The last collaborator was a whirlwind named Ken Prescott, who flew into town for a few frenzied seasons but left a lasting mark. He helped to launch A Dickens of a Christmas in December 1994, with dialogue from A Christmas Carol and all music from Lotito. As with Alice, some roles were tailored for local players, notably a growling-to-ebullient Scrooge for Bill Molesky and the orotund Ghost of Christmas Present for Steingraber. Not only is Dickens the all-time box office champ for locally written shows, but it’s the only local product to have toured Palm Springs (!). While there, Pat told a Kentucky-born busboy to come to Syracuse and play leads. That’s what Steve Kazee did, vaulting on to win a Tony Award for Once two years ago.

Pat Lotito was one of the most loved figures in local theater. That affection and admiration arose from thousands of acts of generosity and encouragement not visible to a journalist’s eye. She gave a smile and a boost up when a lash of disgust would have been appropriate from a lesser person.
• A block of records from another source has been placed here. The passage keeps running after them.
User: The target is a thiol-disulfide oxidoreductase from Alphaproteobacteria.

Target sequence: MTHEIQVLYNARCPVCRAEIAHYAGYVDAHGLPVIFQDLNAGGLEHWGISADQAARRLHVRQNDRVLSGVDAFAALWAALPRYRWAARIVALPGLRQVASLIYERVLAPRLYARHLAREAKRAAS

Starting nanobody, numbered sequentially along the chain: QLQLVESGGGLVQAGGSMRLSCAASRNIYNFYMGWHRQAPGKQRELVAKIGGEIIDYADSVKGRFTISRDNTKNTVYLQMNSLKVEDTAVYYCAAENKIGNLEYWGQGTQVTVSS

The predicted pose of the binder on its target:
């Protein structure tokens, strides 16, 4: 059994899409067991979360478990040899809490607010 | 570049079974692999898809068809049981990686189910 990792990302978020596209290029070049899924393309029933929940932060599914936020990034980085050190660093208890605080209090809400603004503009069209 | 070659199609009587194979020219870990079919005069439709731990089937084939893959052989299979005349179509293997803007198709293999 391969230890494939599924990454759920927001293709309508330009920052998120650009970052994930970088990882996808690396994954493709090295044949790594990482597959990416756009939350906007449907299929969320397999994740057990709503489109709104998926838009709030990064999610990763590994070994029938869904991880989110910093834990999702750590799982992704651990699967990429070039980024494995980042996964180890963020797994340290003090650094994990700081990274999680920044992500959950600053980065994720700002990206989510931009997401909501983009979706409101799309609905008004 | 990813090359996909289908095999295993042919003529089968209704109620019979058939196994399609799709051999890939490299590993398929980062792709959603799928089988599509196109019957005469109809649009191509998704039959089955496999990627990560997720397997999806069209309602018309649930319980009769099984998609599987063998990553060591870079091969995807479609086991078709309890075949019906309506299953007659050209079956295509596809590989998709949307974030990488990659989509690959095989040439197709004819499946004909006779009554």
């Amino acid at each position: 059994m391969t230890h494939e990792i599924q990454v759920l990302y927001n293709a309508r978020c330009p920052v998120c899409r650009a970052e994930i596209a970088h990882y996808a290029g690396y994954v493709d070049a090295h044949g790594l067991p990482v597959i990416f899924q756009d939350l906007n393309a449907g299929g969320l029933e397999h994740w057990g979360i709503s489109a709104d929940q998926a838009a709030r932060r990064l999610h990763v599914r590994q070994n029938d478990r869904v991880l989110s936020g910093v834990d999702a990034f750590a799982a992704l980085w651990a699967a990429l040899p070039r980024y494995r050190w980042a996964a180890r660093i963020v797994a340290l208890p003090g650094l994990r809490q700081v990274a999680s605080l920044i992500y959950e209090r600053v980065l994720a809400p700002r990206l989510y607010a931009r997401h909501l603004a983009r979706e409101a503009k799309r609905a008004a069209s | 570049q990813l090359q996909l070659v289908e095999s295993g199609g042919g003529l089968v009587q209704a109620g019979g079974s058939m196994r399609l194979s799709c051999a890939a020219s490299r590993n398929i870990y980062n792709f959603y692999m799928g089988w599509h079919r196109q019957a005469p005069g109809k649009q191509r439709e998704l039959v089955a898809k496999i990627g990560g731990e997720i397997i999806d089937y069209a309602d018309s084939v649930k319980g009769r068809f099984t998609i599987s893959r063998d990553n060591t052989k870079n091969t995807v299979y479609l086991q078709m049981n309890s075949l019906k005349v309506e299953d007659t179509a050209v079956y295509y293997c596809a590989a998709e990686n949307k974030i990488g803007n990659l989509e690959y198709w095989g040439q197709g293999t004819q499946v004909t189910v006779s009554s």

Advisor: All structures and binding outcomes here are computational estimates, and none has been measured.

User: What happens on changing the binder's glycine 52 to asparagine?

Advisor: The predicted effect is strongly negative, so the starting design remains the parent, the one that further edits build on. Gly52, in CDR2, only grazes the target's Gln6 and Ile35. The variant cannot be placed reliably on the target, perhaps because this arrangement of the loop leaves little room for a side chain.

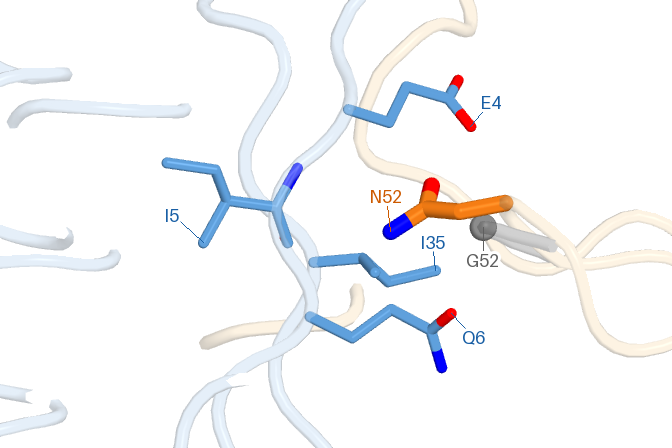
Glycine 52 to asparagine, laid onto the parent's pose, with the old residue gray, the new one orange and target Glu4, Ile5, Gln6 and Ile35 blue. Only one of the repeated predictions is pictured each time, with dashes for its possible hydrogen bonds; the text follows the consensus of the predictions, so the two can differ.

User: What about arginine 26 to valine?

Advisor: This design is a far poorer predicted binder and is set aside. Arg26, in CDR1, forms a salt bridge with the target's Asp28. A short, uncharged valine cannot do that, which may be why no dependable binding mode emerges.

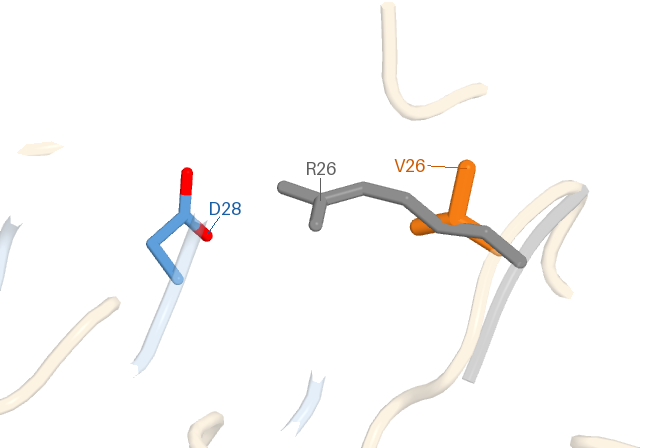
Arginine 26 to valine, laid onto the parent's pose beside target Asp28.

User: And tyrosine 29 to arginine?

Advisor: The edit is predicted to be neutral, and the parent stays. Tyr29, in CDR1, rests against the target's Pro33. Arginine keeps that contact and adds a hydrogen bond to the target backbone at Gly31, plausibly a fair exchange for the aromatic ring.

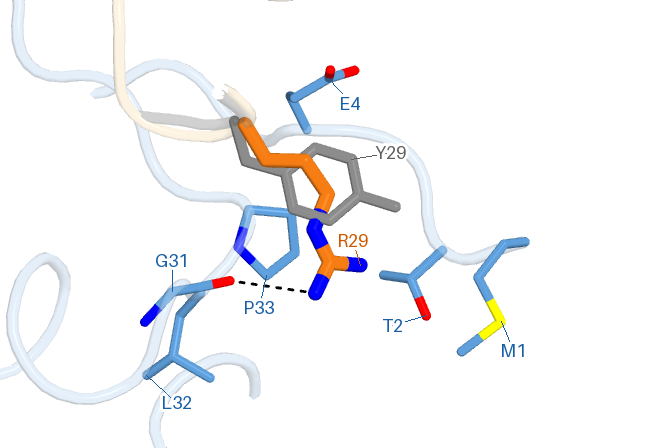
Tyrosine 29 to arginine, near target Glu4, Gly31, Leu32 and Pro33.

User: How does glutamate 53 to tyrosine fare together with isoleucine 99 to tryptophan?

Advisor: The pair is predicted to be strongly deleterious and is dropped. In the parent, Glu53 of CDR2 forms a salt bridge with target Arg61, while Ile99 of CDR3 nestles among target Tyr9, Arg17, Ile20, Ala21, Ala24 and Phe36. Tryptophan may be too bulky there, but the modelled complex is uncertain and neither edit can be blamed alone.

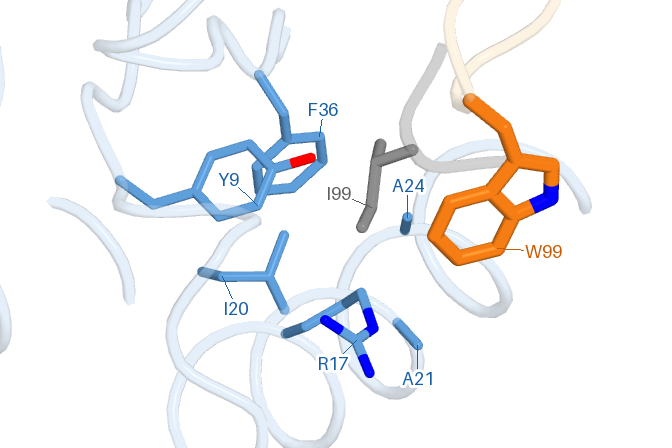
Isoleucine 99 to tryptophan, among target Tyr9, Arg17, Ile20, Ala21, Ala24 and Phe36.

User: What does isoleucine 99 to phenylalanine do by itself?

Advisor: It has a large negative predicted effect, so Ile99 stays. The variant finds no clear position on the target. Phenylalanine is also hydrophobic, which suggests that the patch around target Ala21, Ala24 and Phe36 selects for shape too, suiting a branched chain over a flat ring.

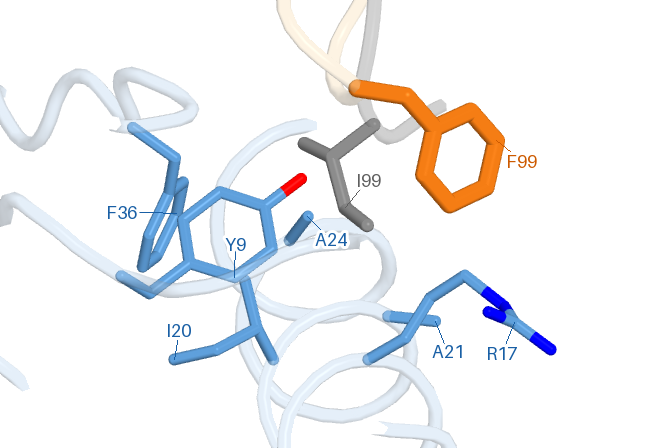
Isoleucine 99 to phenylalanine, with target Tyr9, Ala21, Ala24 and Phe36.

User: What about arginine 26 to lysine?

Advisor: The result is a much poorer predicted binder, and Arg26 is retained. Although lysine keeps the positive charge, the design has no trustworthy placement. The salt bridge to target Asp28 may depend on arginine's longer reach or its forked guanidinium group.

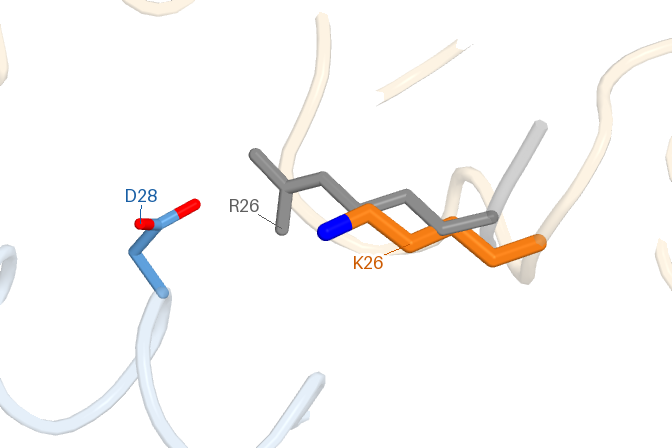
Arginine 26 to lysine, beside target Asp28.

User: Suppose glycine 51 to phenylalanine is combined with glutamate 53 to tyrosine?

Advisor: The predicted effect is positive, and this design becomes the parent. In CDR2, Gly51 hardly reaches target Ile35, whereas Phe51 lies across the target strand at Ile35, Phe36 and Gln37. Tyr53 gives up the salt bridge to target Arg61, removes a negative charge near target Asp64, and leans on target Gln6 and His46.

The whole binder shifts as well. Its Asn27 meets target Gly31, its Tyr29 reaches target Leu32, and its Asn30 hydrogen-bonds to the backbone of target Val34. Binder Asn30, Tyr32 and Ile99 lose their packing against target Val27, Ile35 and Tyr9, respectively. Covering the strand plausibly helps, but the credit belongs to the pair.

Shannon Tompkins remembers being a callow 16-year-old when she auditioned for the chorus of a production of 42nd Street. Although she later became a multiple Syracuse New Times Syracuse Area Live Theater (SALT) winner for performance and choreography, at that time Tompkins could not even read music, which she had to admit before the crowd. “Oh, honey,” assured Pat Lotito, “just follow the dots. When they go up, you go up, and when they go down, you go down.”